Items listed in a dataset
+++++

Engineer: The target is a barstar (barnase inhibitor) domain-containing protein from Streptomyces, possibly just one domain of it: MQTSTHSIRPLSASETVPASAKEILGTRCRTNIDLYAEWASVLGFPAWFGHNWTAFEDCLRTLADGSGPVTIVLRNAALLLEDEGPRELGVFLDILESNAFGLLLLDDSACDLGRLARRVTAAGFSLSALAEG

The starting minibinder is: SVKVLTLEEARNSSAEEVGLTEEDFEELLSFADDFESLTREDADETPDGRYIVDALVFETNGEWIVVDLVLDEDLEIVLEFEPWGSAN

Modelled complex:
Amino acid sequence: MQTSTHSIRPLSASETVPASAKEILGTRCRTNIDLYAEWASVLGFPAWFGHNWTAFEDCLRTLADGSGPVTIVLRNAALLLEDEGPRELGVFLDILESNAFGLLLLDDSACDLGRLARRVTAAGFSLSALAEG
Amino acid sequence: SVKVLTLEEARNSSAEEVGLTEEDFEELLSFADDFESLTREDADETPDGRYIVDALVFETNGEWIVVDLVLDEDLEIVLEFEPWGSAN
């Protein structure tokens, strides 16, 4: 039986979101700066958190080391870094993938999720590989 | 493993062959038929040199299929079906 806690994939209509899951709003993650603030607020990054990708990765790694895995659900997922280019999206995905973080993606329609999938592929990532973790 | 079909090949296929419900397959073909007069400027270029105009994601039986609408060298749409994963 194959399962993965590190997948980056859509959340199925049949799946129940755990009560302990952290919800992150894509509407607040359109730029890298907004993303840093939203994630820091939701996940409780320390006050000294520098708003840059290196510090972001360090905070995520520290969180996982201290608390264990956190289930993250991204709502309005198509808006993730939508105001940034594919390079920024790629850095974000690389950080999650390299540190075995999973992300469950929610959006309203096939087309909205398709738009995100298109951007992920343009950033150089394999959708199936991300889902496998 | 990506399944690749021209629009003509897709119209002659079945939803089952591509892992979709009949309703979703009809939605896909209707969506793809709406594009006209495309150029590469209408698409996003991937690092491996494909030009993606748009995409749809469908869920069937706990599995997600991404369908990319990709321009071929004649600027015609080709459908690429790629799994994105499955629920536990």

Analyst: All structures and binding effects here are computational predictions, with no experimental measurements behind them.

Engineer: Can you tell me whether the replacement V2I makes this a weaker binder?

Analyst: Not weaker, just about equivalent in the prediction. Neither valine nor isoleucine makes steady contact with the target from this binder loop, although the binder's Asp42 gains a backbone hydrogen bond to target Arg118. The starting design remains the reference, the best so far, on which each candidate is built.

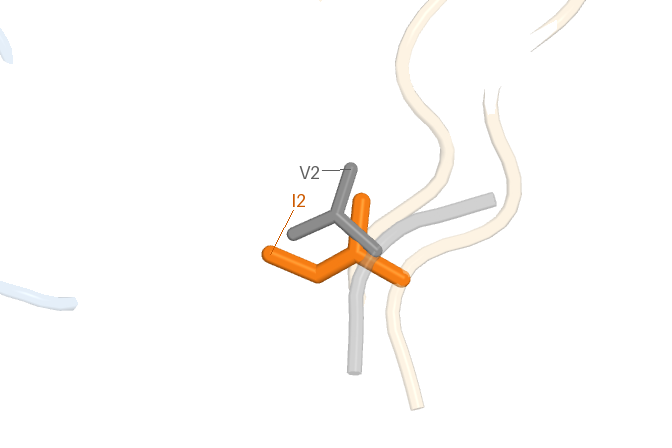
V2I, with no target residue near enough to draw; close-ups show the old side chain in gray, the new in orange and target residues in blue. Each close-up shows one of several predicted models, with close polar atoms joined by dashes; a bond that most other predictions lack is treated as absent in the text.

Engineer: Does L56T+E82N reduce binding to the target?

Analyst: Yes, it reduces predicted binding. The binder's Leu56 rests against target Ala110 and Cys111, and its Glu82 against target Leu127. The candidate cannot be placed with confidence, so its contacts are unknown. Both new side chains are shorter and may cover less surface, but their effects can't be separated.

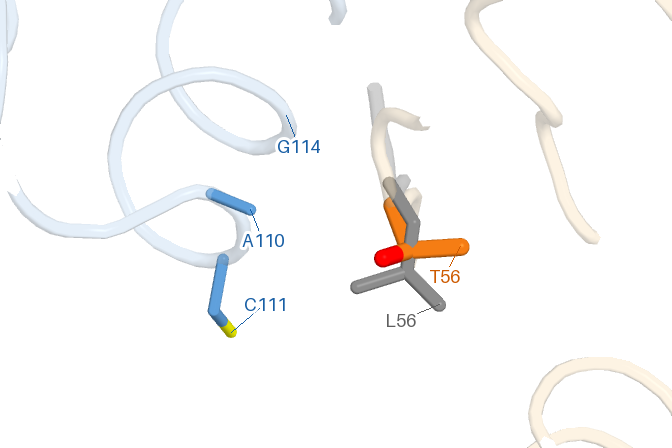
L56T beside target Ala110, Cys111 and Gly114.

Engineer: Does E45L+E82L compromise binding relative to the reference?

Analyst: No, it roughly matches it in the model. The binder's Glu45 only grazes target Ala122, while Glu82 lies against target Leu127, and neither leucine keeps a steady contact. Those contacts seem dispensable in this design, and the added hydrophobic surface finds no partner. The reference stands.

+++++

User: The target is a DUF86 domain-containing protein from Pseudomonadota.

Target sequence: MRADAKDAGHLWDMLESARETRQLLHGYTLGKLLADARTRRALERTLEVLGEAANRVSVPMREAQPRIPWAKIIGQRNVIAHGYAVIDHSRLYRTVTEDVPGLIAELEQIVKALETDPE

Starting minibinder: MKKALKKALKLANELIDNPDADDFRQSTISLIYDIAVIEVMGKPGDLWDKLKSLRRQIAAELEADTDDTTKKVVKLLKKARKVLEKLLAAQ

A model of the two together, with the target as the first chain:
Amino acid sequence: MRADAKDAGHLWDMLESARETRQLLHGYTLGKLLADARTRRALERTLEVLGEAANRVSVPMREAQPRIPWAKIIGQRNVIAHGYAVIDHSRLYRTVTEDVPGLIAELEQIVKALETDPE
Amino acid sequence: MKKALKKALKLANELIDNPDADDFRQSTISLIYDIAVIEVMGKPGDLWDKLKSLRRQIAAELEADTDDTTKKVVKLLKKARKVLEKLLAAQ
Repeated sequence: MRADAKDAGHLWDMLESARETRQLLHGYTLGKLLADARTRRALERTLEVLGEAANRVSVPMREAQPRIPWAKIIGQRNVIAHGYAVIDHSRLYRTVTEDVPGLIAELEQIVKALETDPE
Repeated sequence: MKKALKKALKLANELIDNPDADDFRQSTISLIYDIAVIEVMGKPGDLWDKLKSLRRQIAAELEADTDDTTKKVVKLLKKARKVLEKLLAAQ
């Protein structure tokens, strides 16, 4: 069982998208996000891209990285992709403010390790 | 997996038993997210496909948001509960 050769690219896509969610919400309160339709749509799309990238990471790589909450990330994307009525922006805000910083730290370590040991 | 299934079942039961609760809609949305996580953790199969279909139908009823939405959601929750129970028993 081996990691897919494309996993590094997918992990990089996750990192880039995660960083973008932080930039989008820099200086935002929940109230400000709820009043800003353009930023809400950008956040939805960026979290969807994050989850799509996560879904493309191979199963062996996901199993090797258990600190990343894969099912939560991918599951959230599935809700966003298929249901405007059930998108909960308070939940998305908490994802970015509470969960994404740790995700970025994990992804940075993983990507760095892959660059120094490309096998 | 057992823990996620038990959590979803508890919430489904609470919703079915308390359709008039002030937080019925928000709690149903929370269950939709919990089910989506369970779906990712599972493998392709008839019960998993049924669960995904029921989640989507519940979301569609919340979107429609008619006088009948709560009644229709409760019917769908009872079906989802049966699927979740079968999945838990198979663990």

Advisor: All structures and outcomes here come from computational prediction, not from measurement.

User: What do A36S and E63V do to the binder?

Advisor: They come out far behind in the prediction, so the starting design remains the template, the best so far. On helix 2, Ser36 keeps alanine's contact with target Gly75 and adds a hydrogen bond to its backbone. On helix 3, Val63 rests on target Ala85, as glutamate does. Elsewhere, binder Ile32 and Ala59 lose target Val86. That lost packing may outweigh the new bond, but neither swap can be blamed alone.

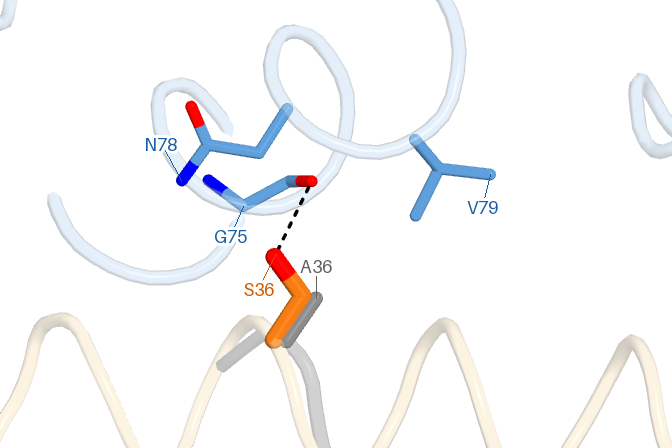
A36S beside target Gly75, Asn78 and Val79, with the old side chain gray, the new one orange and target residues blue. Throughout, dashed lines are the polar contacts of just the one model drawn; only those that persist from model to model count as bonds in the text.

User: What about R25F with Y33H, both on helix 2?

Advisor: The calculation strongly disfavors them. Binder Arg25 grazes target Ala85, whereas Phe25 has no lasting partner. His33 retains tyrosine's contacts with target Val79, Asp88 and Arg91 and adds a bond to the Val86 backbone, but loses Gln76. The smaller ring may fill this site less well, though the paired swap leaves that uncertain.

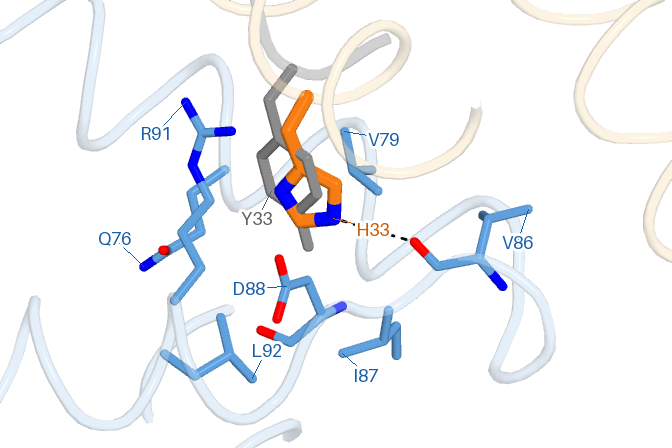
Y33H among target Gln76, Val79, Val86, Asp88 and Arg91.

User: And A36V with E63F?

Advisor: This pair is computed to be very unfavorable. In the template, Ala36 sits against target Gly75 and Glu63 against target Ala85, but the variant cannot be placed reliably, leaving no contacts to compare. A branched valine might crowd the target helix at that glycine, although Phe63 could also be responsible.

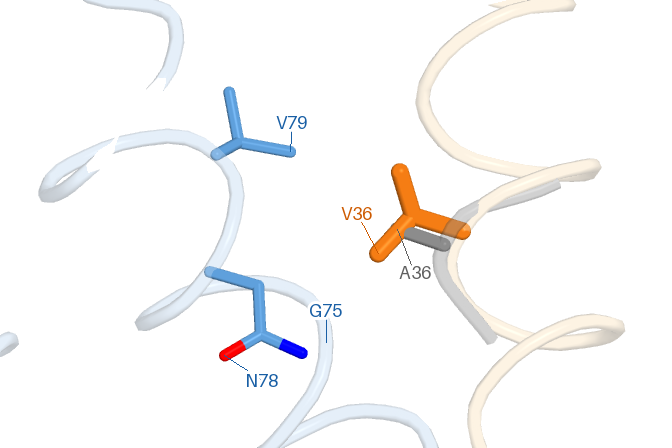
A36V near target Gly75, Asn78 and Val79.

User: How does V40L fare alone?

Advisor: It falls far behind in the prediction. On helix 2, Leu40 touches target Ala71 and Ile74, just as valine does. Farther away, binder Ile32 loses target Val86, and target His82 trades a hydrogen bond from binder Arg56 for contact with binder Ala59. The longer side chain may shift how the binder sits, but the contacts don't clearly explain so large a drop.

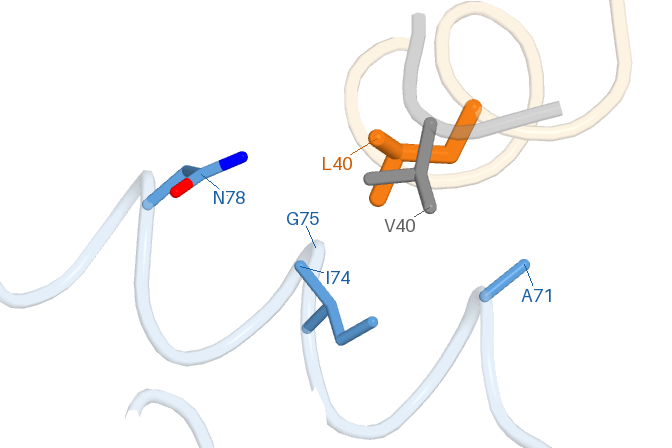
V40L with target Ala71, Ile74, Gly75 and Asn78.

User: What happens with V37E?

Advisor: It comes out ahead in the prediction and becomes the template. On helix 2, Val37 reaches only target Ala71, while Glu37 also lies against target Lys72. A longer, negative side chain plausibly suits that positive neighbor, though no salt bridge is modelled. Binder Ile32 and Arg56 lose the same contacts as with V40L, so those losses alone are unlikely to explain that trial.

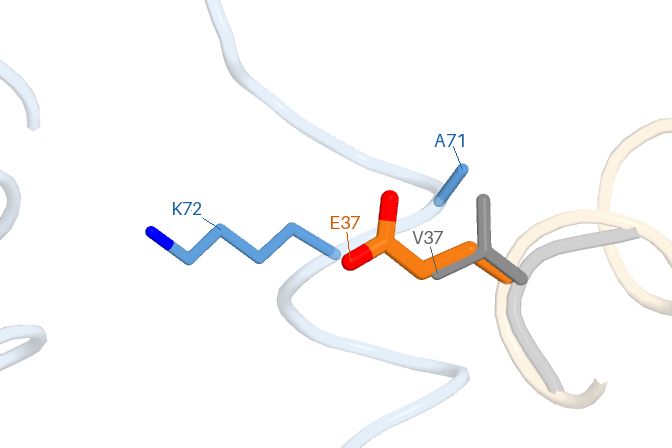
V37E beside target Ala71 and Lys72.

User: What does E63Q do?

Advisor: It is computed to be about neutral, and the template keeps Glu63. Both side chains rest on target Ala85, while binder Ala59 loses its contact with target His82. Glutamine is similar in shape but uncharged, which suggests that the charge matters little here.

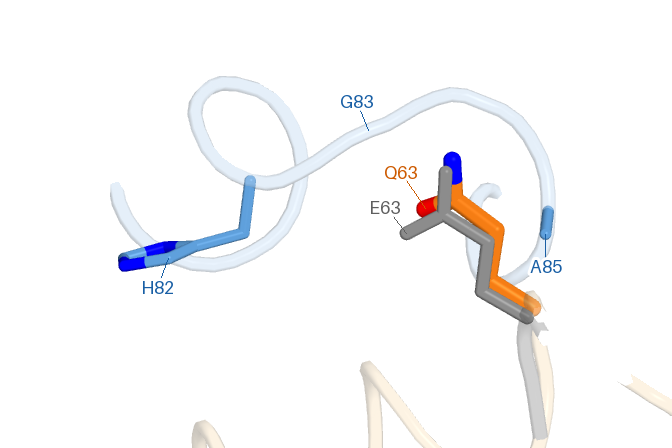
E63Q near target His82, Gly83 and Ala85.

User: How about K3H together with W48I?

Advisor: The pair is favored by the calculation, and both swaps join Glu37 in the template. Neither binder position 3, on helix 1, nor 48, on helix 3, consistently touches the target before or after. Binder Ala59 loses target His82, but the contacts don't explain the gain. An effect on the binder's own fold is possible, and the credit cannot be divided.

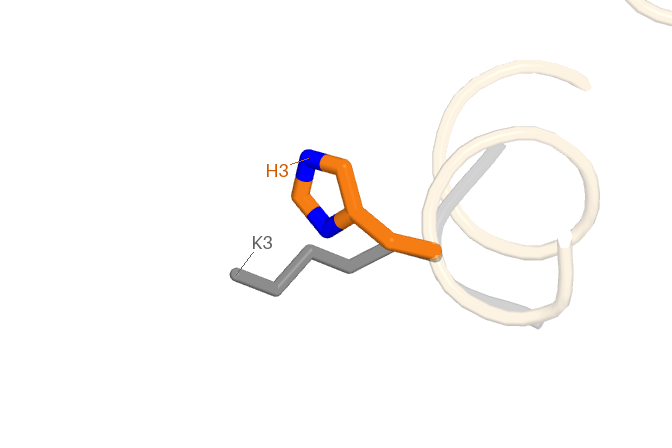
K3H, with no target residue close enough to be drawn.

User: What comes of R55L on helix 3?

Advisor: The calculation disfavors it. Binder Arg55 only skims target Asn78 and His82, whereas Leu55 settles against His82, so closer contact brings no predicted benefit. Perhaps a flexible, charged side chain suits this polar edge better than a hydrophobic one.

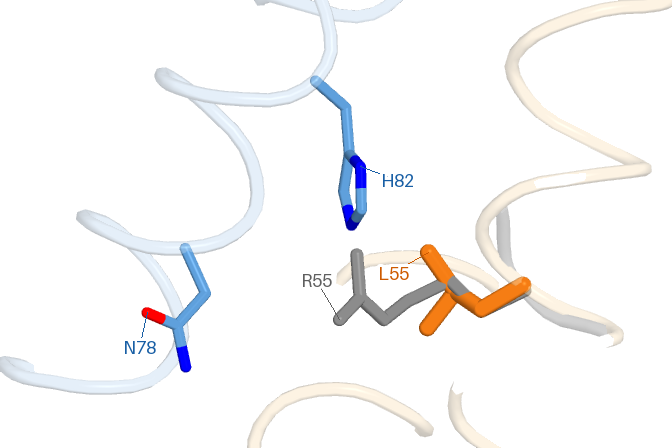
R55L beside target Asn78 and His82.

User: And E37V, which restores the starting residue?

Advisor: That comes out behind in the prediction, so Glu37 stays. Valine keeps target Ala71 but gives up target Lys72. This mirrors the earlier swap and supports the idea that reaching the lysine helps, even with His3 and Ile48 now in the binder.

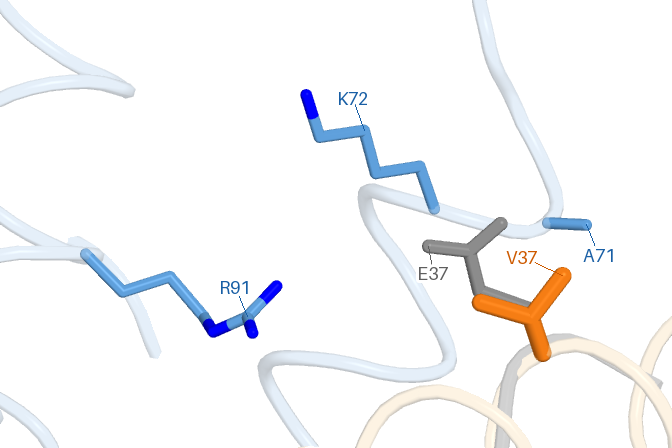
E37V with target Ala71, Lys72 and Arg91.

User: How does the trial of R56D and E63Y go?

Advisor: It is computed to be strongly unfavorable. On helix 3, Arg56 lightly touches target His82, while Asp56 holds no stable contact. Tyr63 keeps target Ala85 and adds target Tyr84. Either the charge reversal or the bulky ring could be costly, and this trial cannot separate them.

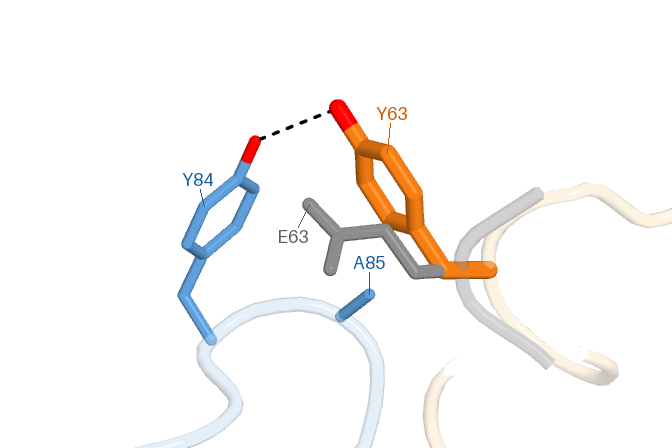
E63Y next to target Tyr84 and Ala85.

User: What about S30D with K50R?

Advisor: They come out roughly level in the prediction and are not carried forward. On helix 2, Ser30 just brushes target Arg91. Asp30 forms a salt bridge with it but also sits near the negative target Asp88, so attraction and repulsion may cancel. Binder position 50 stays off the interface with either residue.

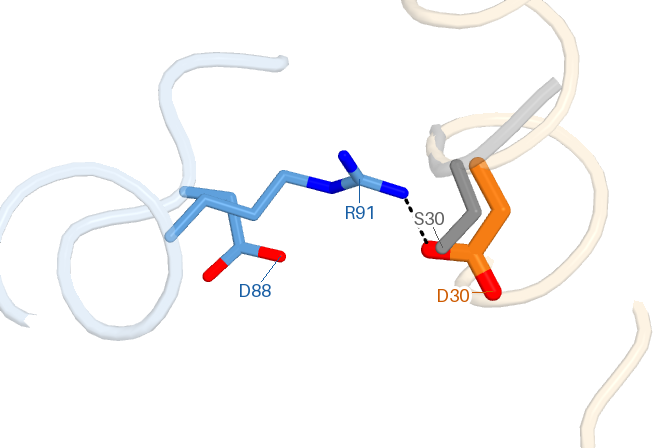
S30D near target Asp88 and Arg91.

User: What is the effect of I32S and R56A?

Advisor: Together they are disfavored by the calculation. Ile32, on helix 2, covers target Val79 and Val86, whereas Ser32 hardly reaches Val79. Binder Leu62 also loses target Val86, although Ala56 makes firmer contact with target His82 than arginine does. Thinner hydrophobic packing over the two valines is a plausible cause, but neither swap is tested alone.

+++++

Task requirements:
Output only the lines above from the one containing "User: And E37V, which" to the one containing "Advisor: Together they", both included, exactly as written and with no pictures.

Exercise output:
User: And E37V, which restores the starting residue?

Advisor: That comes out behind in the prediction, so Glu37 stays. Valine keeps target Ala71 but gives up target Lys72. This mirrors the earlier swap and supports the idea that reaching the lysine helps, even with His3 and Ile48 now in the binder.

E37V with target Ala71, Lys72 and Arg91.

User: How does the trial of R56D and E63Y go?

Advisor: It is computed to be strongly unfavorable. On helix 3, Arg56 lightly touches target His82, while Asp56 holds no stable contact. Tyr63 keeps target Ala85 and adds target Tyr84. Either the charge reversal or the bulky ring could be costly, and this trial cannot separate them.

E63Y next to target Tyr84 and Ala85.

User: What about S30D with K50R?

Advisor: They come out roughly level in the prediction and are not carried forward. On helix 2, Ser30 just brushes target Arg91. Asp30 forms a salt bridge with it but also sits near the negative target Asp88, so attraction and repulsion may cancel. Binder position 50 stays off the interface with either residue.

S30D near target Asp88 and Arg91.

User: What is the effect of I32S and R56A?

Advisor: Together they are disfavored by the calculation. Ile32, on helix 2, covers target Val79 and Val86, whereas Ser32 hardly reaches Val79. Binder Leu62 also loses target Val86, although Ala56 makes firmer contact with target His82 than arginine does. Thinner hydrophobic packing over the two valines is a plausible cause, but neither swap is tested alone.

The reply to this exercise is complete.